Top of Source records

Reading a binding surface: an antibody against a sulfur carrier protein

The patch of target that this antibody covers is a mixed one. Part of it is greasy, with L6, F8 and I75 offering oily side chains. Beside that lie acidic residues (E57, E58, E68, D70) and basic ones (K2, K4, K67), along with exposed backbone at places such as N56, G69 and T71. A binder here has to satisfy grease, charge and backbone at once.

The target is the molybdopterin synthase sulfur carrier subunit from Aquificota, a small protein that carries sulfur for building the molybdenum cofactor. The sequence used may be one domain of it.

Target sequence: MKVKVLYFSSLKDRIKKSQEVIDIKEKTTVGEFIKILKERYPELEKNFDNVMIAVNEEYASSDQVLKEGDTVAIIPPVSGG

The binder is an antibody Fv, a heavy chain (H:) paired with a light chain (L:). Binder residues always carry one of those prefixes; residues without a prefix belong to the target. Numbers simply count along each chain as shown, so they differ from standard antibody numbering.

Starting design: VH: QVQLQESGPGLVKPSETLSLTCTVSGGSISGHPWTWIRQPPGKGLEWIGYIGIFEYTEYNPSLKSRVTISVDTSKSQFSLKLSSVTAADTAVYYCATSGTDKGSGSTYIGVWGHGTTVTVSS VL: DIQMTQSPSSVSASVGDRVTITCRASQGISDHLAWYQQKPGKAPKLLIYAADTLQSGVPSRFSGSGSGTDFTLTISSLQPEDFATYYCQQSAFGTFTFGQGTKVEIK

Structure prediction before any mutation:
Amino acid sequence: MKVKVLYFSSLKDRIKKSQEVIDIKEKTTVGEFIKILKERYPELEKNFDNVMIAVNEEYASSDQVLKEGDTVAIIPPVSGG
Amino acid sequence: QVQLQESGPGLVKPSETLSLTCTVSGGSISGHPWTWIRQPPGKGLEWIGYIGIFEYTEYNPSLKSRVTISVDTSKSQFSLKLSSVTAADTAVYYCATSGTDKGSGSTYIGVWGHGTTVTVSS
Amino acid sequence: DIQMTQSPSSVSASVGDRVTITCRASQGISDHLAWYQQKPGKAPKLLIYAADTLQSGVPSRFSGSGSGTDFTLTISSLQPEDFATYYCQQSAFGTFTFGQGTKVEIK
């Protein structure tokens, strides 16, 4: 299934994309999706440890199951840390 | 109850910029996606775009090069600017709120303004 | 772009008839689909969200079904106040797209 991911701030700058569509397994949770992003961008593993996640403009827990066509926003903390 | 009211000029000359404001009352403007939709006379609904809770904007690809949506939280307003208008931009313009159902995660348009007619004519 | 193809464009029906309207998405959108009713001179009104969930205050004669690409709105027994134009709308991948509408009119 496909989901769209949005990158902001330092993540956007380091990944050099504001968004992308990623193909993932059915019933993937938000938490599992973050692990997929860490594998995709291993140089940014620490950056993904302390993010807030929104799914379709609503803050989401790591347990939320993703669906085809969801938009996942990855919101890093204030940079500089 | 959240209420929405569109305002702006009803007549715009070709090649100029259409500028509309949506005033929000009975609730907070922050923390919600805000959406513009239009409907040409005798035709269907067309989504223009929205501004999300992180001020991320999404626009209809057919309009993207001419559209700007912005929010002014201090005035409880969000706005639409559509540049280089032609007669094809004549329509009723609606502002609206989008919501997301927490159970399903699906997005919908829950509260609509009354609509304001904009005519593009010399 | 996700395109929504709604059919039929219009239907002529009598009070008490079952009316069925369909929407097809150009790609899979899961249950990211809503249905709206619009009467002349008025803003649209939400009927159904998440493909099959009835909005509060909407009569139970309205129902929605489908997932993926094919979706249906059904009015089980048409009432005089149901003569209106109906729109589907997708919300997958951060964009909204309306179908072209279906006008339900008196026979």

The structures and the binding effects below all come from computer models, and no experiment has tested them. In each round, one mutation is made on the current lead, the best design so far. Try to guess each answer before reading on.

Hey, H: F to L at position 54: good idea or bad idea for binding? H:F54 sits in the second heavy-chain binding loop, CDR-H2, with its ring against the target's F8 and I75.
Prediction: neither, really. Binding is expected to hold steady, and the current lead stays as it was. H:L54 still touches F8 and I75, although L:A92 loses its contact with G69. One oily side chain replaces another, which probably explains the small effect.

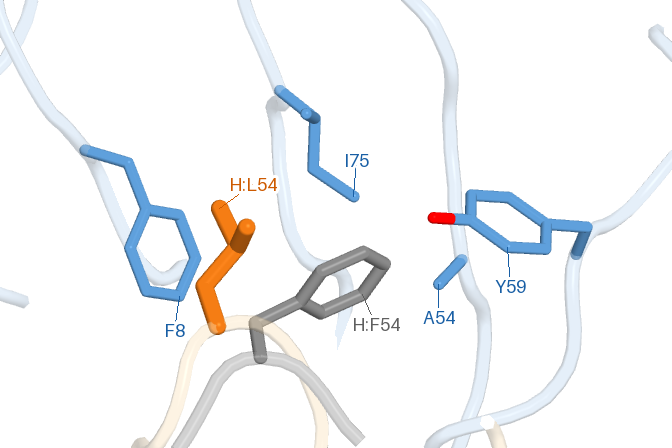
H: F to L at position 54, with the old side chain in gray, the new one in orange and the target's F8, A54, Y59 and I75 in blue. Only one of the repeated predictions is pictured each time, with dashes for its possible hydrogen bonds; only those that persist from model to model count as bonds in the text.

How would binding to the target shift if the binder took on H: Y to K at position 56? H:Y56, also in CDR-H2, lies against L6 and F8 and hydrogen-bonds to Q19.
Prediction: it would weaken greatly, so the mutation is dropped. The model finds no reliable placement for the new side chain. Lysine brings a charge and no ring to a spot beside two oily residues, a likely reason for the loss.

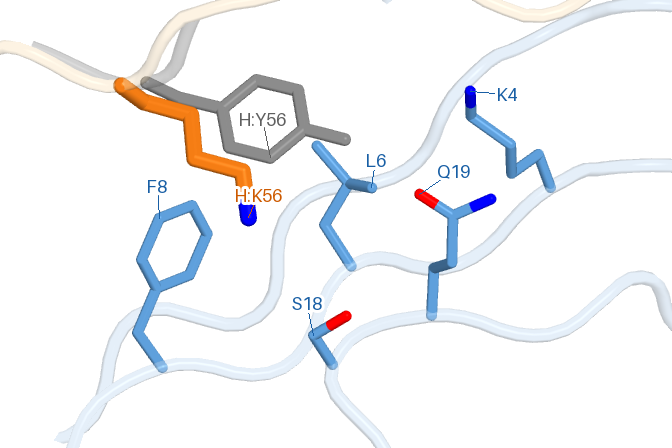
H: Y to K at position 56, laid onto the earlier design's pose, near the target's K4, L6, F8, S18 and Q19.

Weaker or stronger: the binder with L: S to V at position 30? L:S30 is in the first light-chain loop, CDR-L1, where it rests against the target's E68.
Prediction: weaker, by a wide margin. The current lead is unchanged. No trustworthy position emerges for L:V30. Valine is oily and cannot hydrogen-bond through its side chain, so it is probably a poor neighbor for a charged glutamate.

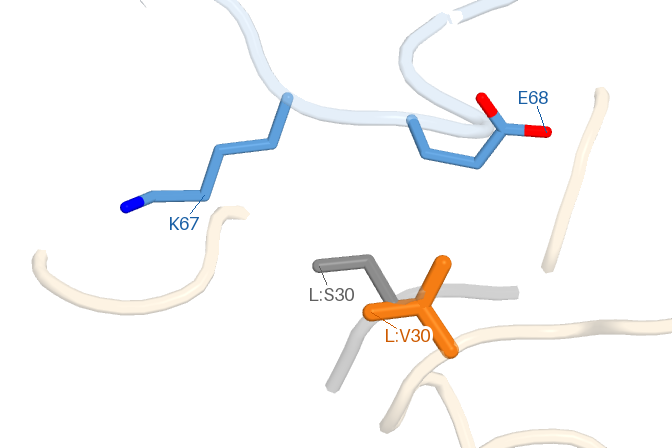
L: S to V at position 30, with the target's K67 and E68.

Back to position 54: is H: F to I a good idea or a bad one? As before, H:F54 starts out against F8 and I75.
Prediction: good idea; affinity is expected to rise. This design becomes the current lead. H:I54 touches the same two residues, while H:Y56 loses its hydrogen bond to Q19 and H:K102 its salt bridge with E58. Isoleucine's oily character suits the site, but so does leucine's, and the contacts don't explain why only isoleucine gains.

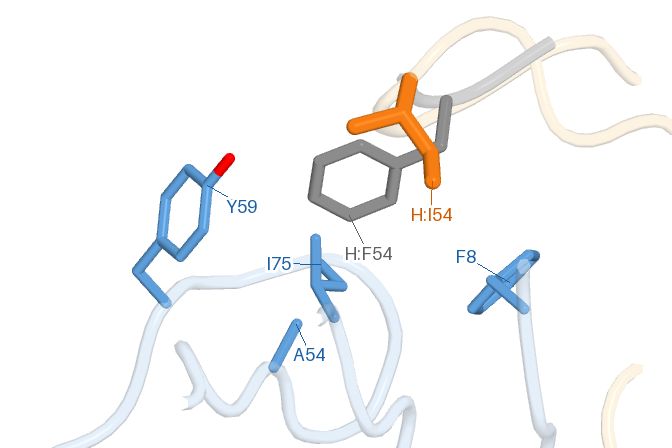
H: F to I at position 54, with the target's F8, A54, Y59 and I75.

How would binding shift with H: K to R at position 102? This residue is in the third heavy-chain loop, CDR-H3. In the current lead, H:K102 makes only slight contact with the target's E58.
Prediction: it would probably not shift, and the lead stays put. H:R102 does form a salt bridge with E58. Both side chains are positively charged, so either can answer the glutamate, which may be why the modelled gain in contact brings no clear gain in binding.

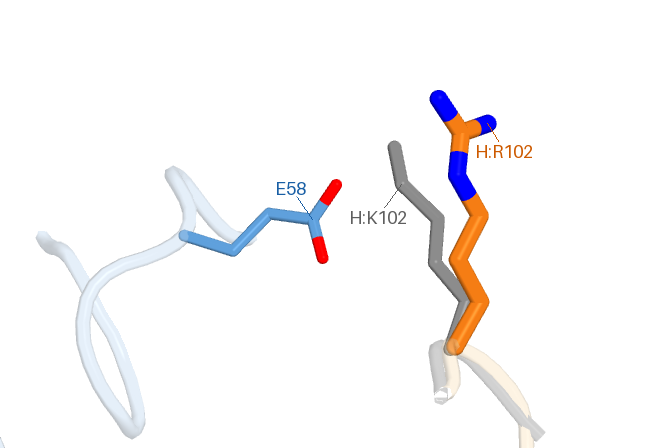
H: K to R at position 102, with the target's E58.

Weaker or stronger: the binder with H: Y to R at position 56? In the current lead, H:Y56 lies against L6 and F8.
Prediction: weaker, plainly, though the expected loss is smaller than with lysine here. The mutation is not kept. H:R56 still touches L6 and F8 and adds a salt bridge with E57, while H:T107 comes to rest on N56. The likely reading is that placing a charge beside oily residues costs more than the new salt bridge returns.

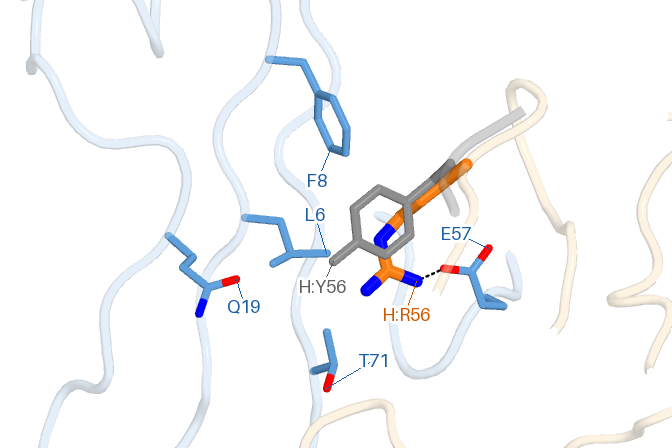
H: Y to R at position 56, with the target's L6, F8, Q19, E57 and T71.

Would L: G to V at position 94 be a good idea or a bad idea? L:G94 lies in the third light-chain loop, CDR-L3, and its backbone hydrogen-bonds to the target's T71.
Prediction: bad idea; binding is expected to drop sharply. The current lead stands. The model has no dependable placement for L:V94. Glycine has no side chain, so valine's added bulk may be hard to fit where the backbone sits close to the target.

Bottom of Source records

Everything in the records above should come back word for word, except the pictures.

Reading a binding surface: an antibody against a sulfur carrier protein

The patch of target that this antibody covers is a mixed one. Part of it is greasy, with L6, F8 and I75 offering oily side chains. Beside that lie acidic residues (E57, E58, E68, D70) and basic ones (K2, K4, K67), along with exposed backbone at places such as N56, G69 and T71. A binder here has to satisfy grease, charge and backbone at once.

The target is the molybdopterin synthase sulfur carrier subunit from Aquificota, a small protein that carries sulfur for building the molybdenum cofactor. The sequence used may be one domain of it.

Target sequence: MKVKVLYFSSLKDRIKKSQEVIDIKEKTTVGEFIKILKERYPELEKNFDNVMIAVNEEYASSDQVLKEGDTVAIIPPVSGG

The binder is an antibody Fv, a heavy chain (H:) paired with a light chain (L:). Binder residues always carry one of those prefixes; residues without a prefix belong to the target. Numbers simply count along each chain as shown, so they differ from standard antibody numbering.

Starting design: VH: QVQLQESGPGLVKPSETLSLTCTVSGGSISGHPWTWIRQPPGKGLEWIGYIGIFEYTEYNPSLKSRVTISVDTSKSQFSLKLSSVTAADTAVYYCATSGTDKGSGSTYIGVWGHGTTVTVSS VL: DIQMTQSPSSVSASVGDRVTITCRASQGISDHLAWYQQKPGKAPKLLIYAADTLQSGVPSRFSGSGSGTDFTLTISSLQPEDFATYYCQQSAFGTFTFGQGTKVEIK

Structure prediction before any mutation:
Amino acid sequence: MKVKVLYFSSLKDRIKKSQEVIDIKEKTTVGEFIKILKERYPELEKNFDNVMIAVNEEYASSDQVLKEGDTVAIIPPVSGG
Amino acid sequence: QVQLQESGPGLVKPSETLSLTCTVSGGSISGHPWTWIRQPPGKGLEWIGYIGIFEYTEYNPSLKSRVTISVDTSKSQFSLKLSSVTAADTAVYYCATSGTDKGSGSTYIGVWGHGTTVTVSS
Amino acid sequence: DIQMTQSPSSVSASVGDRVTITCRASQGISDHLAWYQQKPGKAPKLLIYAADTLQSGVPSRFSGSGSGTDFTLTISSLQPEDFATYYCQQSAFGTFTFGQGTKVEIK
């Protein structure tokens, strides 16, 4: 299934994309999706440890199951840390 | 109850910029996606775009090069600017709120303004 | 772009008839689909969200079904106040797209 991911701030700058569509397994949770992003961008593993996640403009827990066509926003903390 | 009211000029000359404001009352403007939709006379609904809770904007690809949506939280307003208008931009313009159902995660348009007619004519 | 193809464009029906309207998405959108009713001179009104969930205050004669690409709105027994134009709308991948509408009119 496909989901769209949005990158902001330092993540956007380091990944050099504001968004992308990623193909993932059915019933993937938000938490599992973050692990997929860490594998995709291993140089940014620490950056993904302390993010807030929104799914379709609503803050989401790591347990939320993703669906085809969801938009996942990855919101890093204030940079500089 | 959240209420929405569109305002702006009803007549715009070709090649100029259409500028509309949506005033929000009975609730907070922050923390919600805000959406513009239009409907040409005798035709269907067309989504223009929205501004999300992180001020991320999404626009209809057919309009993207001419559209700007912005929010002014201090005035409880969000706005639409559509540049280089032609007669094809004549329509009723609606502002609206989008919501997301927490159970399903699906997005919908829950509260609509009354609509304001904009005519593009010399 | 996700395109929504709604059919039929219009239907002529009598009070008490079952009316069925369909929407097809150009790609899979899961249950990211809503249905709206619009009467002349008025803003649209939400009927159904998440493909099959009835909005509060909407009569139970309205129902929605489908997932993926094919979706249906059904009015089980048409009432005089149901003569209106109906729109589907997708919300997958951060964009909204309306179908072209279906006008339900008196026979």

The structures and the binding effects below all come from computer models, and no experiment has tested them. In each round, one mutation is made on the current lead, the best design so far. Try to guess each answer before reading on.

Hey, H: F to L at position 54: good idea or bad idea for binding? H:F54 sits in the second heavy-chain binding loop, CDR-H2, with its ring against the target's F8 and I75.
Prediction: neither, really. Binding is expected to hold steady, and the current lead stays as it was. H:L54 still touches F8 and I75, although L:A92 loses its contact with G69. One oily side chain replaces another, which probably explains the small effect.

H: F to L at position 54, with the old side chain in gray, the new one in orange and the target's F8, A54, Y59 and I75 in blue. Only one of the repeated predictions is pictured each time, with dashes for its possible hydrogen bonds; only those that persist from model to model count as bonds in the text.

How would binding to the target shift if the binder took on H: Y to K at position 56? H:Y56, also in CDR-H2, lies against L6 and F8 and hydrogen-bonds to Q19.
Prediction: it would weaken greatly, so the mutation is dropped. The model finds no reliable placement for the new side chain. Lysine brings a charge and no ring to a spot beside two oily residues, a likely reason for the loss.

H: Y to K at position 56, laid onto the earlier design's pose, near the target's K4, L6, F8, S18 and Q19.

Weaker or stronger: the binder with L: S to V at position 30? L:S30 is in the first light-chain loop, CDR-L1, where it rests against the target's E68.
Prediction: weaker, by a wide margin. The current lead is unchanged. No trustworthy position emerges for L:V30. Valine is oily and cannot hydrogen-bond through its side chain, so it is probably a poor neighbor for a charged glutamate.

L: S to V at position 30, with the target's K67 and E68.

Back to position 54: is H: F to I a good idea or a bad one? As before, H:F54 starts out against F8 and I75.
Prediction: good idea; affinity is expected to rise. This design becomes the current lead. H:I54 touches the same two residues, while H:Y56 loses its hydrogen bond to Q19 and H:K102 its salt bridge with E58. Isoleucine's oily character suits the site, but so does leucine's, and the contacts don't explain why only isoleucine gains.

H: F to I at position 54, with the target's F8, A54, Y59 and I75.

How would binding shift with H: K to R at position 102? This residue is in the third heavy-chain loop, CDR-H3. In the current lead, H:K102 makes only slight contact with the target's E58.
Prediction: it would probably not shift, and the lead stays put. H:R102 does form a salt bridge with E58. Both side chains are positively charged, so either can answer the glutamate, which may be why the modelled gain in contact brings no clear gain in binding.

H: K to R at position 102, with the target's E58.

Weaker or stronger: the binder with H: Y to R at position 56? In the current lead, H:Y56 lies against L6 and F8.
Prediction: weaker, plainly, though the expected loss is smaller than with lysine here. The mutation is not kept. H:R56 still touches L6 and F8 and adds a salt bridge with E57, while H:T107 comes to rest on N56. The likely reading is that placing a charge beside oily residues costs more than the new salt bridge returns.

H: Y to R at position 56, with the target's L6, F8, Q19, E57 and T71.

Would L: G to V at position 94 be a good idea or a bad idea? L:G94 lies in the third light-chain loop, CDR-L3, and its backbone hydrogen-bonds to the target's T71.
Prediction: bad idea; binding is expected to drop sharply. The current lead stands. The model has no dependable placement for L:V94. Glycine has no side chain, so valine's added bulk may be hard to fit where the backbone sits close to the target.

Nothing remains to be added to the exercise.